Not so today. The wind and waves were such that if I stopped paddling I would have drifted to shore.

"This is kind of hard," I thought realizing that Green Lake is a real lake. If I am struggling on this glorified pond, how on earth did people manage to get across the ocean before steam engines were invented? I started humming Row, Row, Row Your Boat to myself to distract myself from the wind and waves.


Once I got to the south end of the lake, I turned around to head back. I wanted to paddle past my favorite part--the lily pads and lotuses.

Except I couldn't. 

I turned around just fine, but I was rowing against the wind and the current, which were not subtle. I looked to the shore and I saw a father and daughter walking. I paddled and paddled and I looked at the shore again.

I saw the same father and daughter, except this time they were watching me. That was when I realized I wasn't moving. I paddling and staying in the same spot.

Which totally sucked.

I wanted to go to the lily pads and then back to my car, but the wind and water had other plans.

I was at the opposite end of the lake from where I parked my car. I seriously considered taking my board ashore and walking a mile and a half carrying my paddleboard back to the parking lot. The paddleboard isn't super heavy, but it is cumbersome. It is a pain in the neck just to get it the 200 feet from the parking lot to the water. I didn't think I'd make the mile walk. Maybe if there were an unexpected thunderstorm I would have gotten out of the water, but this is Seattle. We don't have thunderstorms.

Instead of paddling towards the lily pads, I went in a direction that I could go, where the wind and water would take me. I ended up heading straight north, and I was able to clip along fine without getting stalled.

I still wanted to see the lily pads, so once I made it far enough north, I tried to cut over to the left.

Success! I saw the lily pads! I started to stall a little bit again, so I got back to a spot where the water and wind would take me.
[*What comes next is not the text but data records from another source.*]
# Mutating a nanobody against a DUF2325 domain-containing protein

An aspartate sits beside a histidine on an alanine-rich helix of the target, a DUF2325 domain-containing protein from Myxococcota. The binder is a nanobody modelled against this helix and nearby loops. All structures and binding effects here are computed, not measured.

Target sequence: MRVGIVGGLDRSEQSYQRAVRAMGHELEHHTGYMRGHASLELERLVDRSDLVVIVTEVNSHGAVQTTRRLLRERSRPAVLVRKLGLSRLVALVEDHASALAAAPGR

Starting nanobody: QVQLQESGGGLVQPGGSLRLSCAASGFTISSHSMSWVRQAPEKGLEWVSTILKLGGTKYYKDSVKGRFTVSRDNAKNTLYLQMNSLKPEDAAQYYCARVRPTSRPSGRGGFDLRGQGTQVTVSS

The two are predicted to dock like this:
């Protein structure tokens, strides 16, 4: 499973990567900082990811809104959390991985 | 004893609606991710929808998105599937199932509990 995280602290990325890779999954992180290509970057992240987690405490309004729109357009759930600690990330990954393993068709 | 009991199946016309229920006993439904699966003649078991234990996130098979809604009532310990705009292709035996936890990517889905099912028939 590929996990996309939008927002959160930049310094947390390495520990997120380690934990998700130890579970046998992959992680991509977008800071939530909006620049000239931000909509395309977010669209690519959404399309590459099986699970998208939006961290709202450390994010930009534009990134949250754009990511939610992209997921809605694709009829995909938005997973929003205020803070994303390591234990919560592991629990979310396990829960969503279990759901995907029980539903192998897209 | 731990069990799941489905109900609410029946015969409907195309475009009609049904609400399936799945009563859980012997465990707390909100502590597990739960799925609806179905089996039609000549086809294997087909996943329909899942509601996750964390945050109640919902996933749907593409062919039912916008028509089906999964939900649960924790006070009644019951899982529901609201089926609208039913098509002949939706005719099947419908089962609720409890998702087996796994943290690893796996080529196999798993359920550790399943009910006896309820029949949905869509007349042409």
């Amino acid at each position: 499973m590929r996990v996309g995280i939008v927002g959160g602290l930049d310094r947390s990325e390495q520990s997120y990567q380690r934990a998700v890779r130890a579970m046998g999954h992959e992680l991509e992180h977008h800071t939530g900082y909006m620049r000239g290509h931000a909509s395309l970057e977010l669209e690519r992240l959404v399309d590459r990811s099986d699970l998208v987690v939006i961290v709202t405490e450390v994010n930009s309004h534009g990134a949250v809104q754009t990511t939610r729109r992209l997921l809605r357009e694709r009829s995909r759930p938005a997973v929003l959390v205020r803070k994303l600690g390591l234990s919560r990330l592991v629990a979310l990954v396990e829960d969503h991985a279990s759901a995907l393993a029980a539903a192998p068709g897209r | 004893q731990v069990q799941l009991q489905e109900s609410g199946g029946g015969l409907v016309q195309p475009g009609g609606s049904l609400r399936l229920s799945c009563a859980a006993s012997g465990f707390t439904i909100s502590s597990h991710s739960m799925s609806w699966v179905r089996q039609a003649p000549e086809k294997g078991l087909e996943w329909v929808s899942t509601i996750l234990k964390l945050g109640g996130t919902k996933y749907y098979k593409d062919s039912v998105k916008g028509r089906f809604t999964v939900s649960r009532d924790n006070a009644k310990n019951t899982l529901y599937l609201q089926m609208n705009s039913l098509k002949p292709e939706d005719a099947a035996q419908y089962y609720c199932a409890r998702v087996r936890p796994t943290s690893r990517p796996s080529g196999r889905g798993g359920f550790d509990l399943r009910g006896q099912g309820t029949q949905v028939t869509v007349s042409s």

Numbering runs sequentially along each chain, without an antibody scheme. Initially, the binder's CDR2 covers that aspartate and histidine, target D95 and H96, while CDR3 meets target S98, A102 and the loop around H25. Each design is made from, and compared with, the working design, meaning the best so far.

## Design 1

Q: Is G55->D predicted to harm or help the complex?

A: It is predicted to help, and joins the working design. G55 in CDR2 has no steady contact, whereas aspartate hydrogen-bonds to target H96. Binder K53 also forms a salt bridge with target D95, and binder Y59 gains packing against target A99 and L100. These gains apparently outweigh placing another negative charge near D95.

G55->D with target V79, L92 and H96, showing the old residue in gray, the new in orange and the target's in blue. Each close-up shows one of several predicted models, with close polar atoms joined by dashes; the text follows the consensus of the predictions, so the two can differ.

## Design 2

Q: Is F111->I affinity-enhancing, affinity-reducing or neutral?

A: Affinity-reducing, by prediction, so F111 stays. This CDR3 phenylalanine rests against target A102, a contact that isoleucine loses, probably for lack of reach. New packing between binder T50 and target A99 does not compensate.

I paddled past Duck Island, where I saw a dozen ducks going home after a day of ducking. Just east of Duck Island, the wind was minimal. I took off my shoes, tucked them into my bungee cords and stood up. I paddled my way back to the launch spot.

In typical Seattle fashion, I saw both a beautiful heron standing majestically on a log, and a rat scampering along the shoreline, probably cleaning up after a day of picnics at the park.

But that is the wonder of the water.